--- Work instruction ---
Once the line with "A binder for" is found in the data, output it and each following line exactly, up to and including the line with "Folding the sequences", and nothing before or after.
Top of Dataset records
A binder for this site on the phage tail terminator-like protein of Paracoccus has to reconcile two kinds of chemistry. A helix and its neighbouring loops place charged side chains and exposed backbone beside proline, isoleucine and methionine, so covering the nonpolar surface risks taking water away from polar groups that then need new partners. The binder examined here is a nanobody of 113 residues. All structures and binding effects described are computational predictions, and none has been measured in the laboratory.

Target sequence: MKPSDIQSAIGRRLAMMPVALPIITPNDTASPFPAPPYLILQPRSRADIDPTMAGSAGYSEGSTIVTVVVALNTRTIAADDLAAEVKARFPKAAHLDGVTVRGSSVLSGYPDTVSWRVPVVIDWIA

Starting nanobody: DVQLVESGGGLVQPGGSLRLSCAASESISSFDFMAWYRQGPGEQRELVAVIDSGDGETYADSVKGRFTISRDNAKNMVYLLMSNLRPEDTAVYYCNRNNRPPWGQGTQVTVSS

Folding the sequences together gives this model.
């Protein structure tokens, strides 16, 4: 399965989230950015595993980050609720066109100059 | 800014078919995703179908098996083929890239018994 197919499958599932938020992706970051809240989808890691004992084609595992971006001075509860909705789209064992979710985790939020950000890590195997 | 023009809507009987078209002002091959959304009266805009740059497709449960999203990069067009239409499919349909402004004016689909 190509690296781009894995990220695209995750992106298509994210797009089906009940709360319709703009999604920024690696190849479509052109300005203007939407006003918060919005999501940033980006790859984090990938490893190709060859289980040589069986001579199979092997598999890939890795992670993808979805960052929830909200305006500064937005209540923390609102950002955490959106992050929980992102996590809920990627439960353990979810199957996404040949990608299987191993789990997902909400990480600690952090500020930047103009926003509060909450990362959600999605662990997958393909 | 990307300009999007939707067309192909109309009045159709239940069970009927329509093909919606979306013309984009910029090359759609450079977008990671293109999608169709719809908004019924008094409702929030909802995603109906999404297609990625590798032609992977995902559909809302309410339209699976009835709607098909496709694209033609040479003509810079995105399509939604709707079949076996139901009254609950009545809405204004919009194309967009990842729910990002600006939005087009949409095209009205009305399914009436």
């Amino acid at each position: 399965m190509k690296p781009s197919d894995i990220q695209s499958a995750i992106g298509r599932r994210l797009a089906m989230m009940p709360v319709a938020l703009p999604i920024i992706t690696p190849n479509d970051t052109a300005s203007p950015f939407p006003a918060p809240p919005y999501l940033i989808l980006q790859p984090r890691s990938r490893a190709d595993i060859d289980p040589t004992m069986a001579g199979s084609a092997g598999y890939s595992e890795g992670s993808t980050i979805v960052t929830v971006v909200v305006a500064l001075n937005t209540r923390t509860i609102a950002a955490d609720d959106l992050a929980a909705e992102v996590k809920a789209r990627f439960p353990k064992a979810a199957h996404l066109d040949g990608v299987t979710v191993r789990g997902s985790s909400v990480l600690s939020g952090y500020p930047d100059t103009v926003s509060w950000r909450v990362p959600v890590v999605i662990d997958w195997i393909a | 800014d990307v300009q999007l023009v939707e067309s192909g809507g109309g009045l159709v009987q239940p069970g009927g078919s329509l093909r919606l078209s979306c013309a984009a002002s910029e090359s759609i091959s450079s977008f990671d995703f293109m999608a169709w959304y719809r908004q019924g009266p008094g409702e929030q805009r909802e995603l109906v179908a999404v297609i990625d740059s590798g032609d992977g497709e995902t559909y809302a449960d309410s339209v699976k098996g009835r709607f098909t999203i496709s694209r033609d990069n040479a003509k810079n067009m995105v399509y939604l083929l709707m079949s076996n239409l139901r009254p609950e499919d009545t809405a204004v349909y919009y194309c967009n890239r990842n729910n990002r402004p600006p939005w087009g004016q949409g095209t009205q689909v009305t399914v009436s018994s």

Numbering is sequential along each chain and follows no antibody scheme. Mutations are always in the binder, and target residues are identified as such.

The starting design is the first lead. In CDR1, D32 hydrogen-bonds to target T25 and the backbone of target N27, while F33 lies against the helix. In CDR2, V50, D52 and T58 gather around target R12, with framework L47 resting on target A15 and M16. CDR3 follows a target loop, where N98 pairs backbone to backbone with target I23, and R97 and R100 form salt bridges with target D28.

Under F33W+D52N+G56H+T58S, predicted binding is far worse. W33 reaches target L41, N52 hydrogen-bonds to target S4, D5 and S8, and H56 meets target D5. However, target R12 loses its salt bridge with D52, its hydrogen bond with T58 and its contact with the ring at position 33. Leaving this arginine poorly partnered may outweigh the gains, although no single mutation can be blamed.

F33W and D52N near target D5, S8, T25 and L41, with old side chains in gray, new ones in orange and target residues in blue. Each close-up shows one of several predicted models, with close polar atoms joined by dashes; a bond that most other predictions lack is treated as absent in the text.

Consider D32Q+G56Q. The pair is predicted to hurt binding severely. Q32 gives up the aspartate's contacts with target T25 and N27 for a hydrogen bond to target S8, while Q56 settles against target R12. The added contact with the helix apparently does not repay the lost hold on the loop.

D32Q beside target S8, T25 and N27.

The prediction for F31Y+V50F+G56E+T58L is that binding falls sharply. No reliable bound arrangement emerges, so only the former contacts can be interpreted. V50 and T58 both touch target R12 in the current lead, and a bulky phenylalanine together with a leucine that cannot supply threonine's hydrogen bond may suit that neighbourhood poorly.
Bottom of Dataset records
Top of Dataset records
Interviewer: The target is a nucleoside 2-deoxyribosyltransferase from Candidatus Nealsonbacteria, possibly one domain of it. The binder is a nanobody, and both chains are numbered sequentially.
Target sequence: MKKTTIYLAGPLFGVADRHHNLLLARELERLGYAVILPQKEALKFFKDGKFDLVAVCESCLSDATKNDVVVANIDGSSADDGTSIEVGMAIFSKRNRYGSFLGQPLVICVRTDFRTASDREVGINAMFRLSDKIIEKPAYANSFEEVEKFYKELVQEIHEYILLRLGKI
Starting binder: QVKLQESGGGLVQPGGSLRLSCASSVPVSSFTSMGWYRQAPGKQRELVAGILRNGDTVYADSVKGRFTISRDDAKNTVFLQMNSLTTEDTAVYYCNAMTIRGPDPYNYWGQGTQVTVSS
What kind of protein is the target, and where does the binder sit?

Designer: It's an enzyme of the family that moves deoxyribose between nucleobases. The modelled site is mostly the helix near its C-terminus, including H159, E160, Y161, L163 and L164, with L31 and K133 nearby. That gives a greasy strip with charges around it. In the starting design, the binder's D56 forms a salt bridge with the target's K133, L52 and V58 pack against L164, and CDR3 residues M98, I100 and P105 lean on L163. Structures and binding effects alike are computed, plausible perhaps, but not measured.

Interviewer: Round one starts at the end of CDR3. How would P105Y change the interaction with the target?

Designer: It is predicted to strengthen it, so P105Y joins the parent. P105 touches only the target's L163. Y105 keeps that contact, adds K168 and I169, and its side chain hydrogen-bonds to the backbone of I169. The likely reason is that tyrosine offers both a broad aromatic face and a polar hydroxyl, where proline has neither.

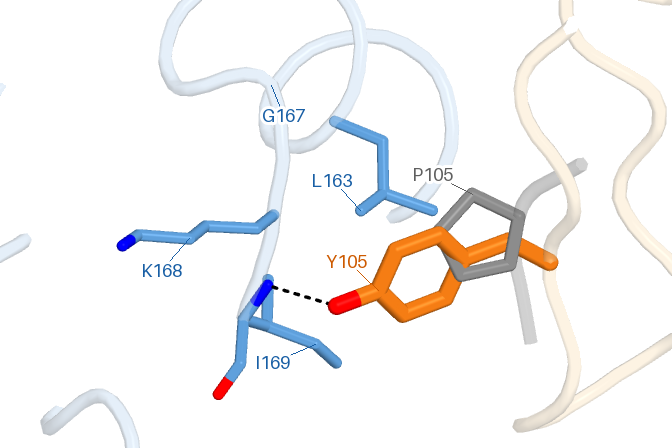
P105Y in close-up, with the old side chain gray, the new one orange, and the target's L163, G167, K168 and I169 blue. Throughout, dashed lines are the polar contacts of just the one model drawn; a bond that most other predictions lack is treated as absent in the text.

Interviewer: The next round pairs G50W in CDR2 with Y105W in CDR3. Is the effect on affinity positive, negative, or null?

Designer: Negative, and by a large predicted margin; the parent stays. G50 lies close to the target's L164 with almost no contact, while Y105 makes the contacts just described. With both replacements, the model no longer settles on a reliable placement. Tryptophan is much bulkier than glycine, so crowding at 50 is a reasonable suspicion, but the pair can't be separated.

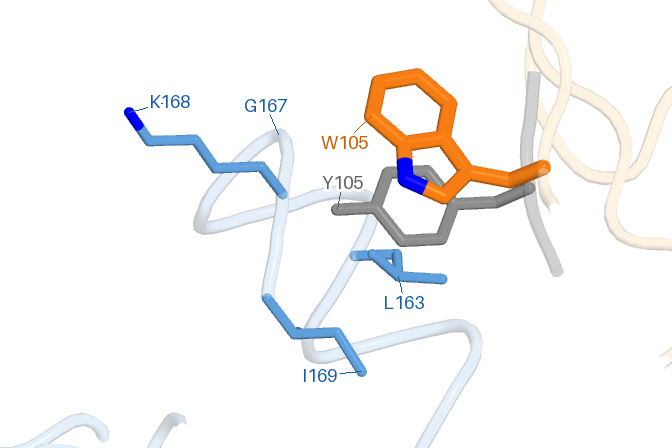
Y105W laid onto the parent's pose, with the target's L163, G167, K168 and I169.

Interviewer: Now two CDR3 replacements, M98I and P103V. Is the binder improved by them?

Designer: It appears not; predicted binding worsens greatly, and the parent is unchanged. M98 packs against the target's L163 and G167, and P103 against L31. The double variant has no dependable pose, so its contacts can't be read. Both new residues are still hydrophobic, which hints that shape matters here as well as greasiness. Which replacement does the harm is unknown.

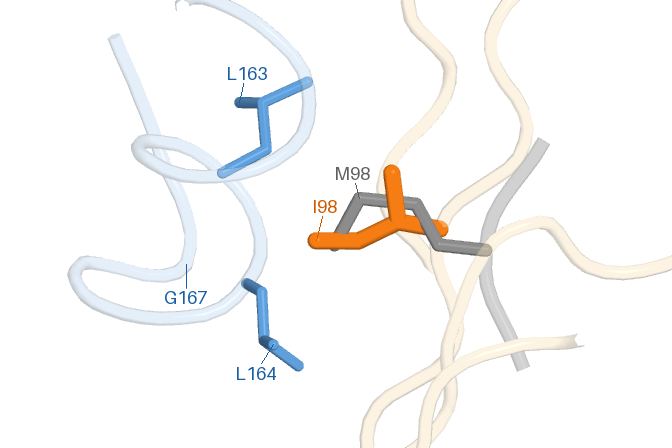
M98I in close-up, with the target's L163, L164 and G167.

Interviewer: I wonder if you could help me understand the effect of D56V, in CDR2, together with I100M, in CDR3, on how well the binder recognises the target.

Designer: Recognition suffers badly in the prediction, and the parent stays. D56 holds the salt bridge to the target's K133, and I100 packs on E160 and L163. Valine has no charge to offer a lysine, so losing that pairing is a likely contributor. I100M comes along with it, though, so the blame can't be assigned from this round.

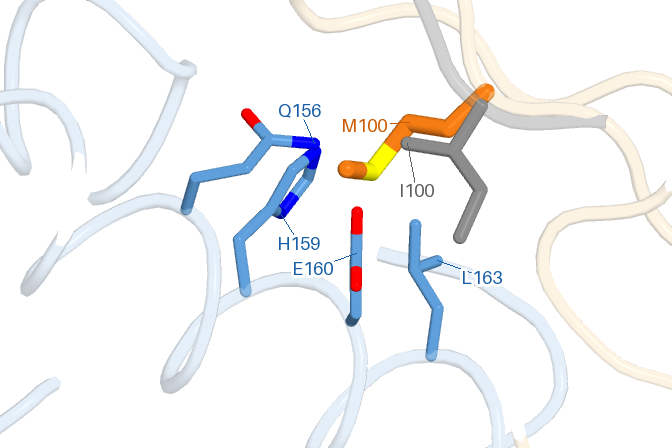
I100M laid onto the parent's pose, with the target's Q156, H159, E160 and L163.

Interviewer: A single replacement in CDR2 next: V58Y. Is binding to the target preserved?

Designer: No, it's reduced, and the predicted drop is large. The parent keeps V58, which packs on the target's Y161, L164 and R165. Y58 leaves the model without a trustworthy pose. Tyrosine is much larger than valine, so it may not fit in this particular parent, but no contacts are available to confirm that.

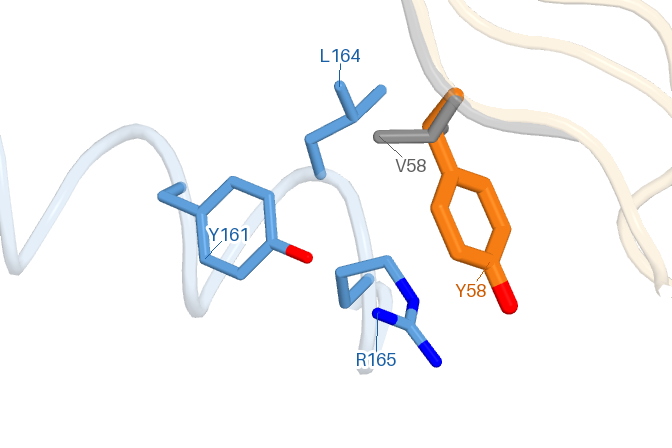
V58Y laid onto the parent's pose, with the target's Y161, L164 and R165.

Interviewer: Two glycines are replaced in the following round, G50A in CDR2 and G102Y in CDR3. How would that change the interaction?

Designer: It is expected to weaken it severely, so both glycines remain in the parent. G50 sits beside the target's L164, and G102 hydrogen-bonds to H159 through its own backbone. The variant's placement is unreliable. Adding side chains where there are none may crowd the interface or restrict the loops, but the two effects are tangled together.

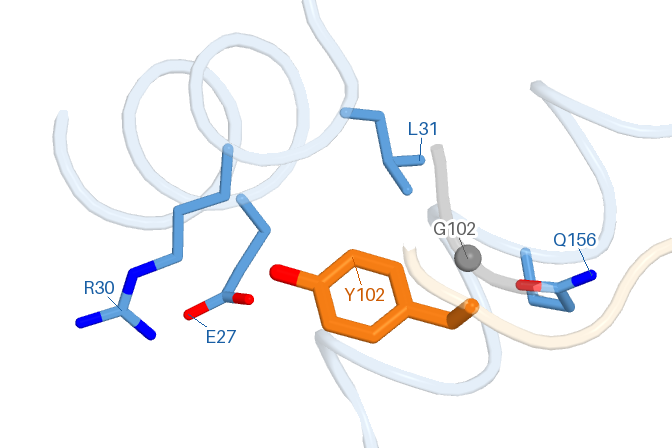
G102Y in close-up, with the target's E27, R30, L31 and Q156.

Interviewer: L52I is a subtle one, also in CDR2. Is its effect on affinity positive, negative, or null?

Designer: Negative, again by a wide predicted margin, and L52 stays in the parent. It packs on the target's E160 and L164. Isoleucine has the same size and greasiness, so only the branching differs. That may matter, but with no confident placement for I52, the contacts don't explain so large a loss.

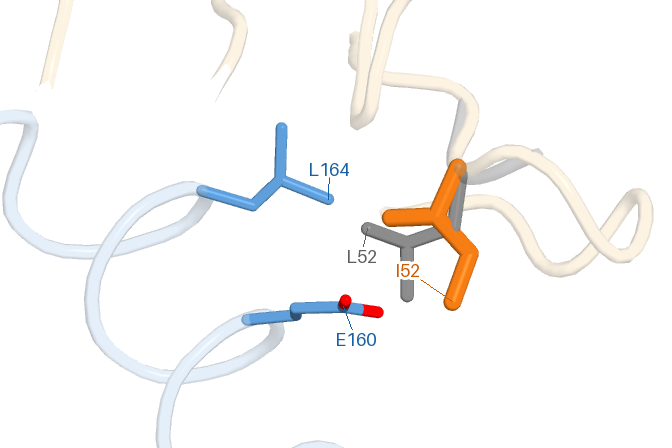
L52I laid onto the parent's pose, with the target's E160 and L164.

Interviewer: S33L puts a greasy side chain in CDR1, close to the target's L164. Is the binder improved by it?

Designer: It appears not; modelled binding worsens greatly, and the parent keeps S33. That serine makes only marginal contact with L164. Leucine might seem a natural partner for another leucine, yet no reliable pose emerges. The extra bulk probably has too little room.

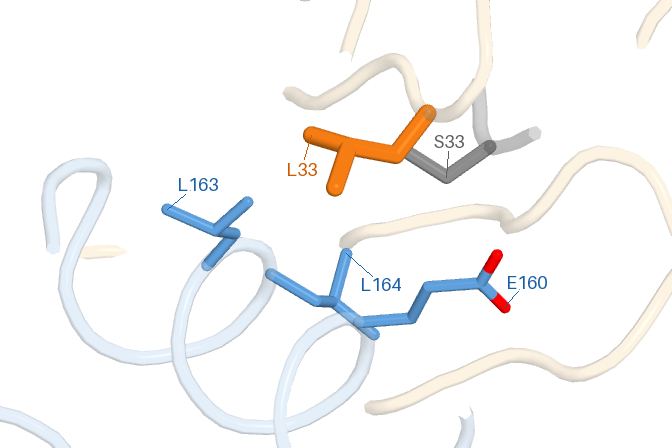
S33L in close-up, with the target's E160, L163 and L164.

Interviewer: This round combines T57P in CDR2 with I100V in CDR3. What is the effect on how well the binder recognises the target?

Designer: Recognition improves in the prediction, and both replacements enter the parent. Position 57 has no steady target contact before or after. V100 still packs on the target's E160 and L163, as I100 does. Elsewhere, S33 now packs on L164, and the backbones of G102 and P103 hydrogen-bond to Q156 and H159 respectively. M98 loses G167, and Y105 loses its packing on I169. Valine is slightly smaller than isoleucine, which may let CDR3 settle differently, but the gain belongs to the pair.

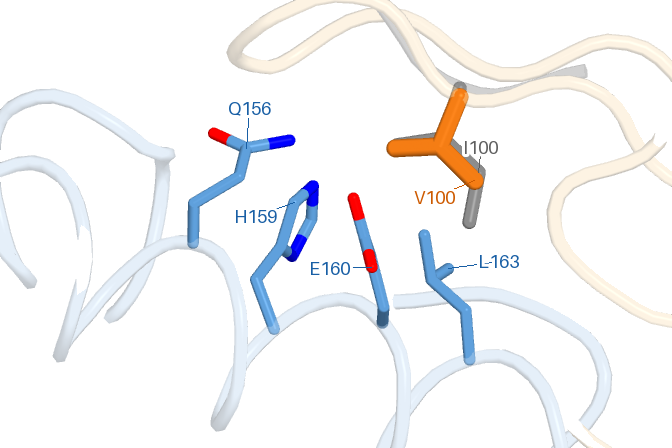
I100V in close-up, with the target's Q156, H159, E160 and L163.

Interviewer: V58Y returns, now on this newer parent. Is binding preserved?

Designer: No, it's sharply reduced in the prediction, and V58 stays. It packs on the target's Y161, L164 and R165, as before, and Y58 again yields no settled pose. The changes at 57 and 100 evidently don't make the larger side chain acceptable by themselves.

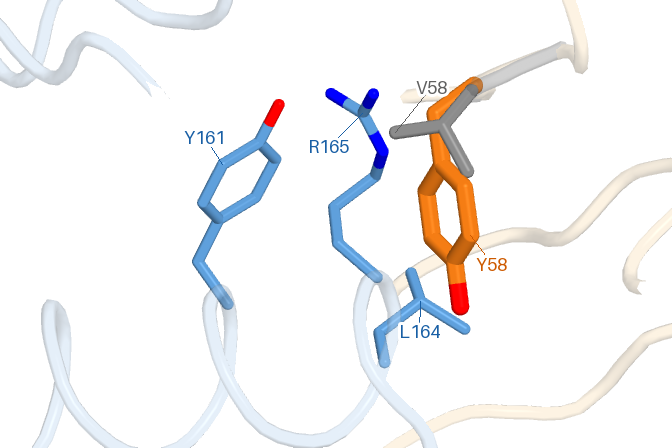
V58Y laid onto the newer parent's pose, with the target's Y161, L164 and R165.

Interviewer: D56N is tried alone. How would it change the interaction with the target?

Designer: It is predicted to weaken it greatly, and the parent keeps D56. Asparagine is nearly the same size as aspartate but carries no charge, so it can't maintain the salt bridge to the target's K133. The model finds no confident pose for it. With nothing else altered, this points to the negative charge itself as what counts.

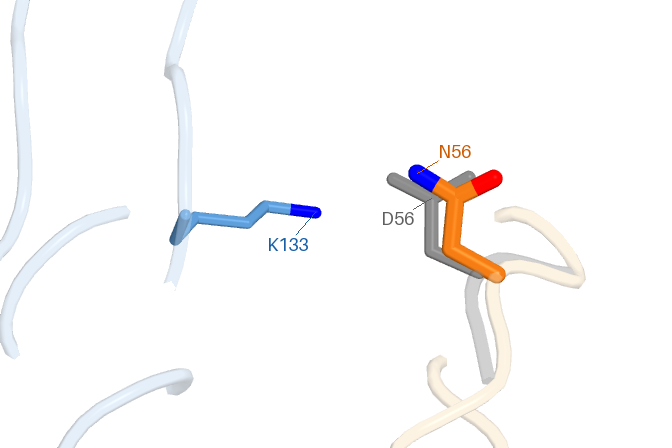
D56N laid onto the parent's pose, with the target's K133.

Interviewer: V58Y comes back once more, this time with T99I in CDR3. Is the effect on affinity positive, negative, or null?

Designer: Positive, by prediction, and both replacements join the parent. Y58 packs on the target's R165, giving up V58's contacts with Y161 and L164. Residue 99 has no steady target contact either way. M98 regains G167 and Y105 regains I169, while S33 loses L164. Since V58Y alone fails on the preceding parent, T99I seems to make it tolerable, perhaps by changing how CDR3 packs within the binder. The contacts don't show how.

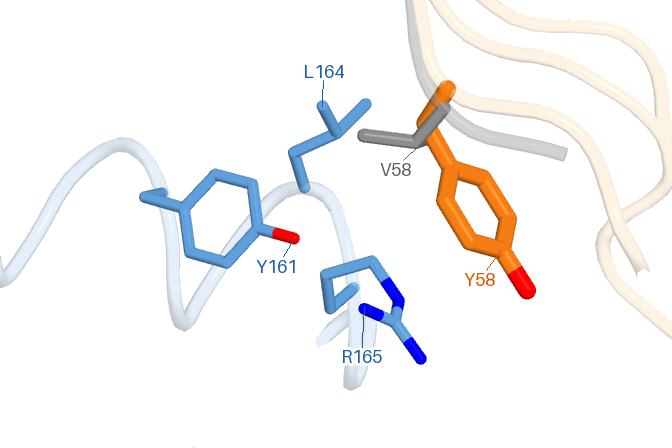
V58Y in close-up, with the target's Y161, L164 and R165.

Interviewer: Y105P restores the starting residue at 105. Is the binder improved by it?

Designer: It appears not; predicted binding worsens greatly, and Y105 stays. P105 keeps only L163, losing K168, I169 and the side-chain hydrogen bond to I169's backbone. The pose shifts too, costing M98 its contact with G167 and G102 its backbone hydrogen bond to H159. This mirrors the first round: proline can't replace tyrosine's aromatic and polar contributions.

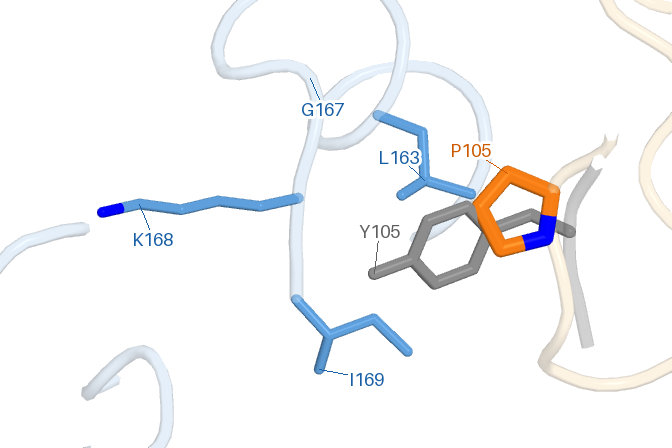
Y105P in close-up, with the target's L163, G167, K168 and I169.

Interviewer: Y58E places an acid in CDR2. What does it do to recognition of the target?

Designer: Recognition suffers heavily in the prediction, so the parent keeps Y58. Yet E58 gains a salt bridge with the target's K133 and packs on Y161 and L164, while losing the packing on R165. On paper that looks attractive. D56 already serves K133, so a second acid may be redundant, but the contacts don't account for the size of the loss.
Bottom of Dataset records
--- Problem solution ---
A binder for this site on the phage tail terminator-like protein of Paracoccus has to reconcile two kinds of chemistry. A helix and its neighbouring loops place charged side chains and exposed backbone beside proline, isoleucine and methionine, so covering the nonpolar surface risks taking water away from polar groups that then need new partners. The binder examined here is a nanobody of 113 residues. All structures and binding effects described are computational predictions, and none has been measured in the laboratory.

Target sequence: MKPSDIQSAIGRRLAMMPVALPIITPNDTASPFPAPPYLILQPRSRADIDPTMAGSAGYSEGSTIVTVVVALNTRTIAADDLAAEVKARFPKAAHLDGVTVRGSSVLSGYPDTVSWRVPVVIDWIA

Starting nanobody: DVQLVESGGGLVQPGGSLRLSCAASESISSFDFMAWYRQGPGEQRELVAVIDSGDGETYADSVKGRFTISRDNAKNMVYLLMSNLRPEDTAVYYCNRNNRPPWGQGTQVTVSS

Folding the sequences together gives this model.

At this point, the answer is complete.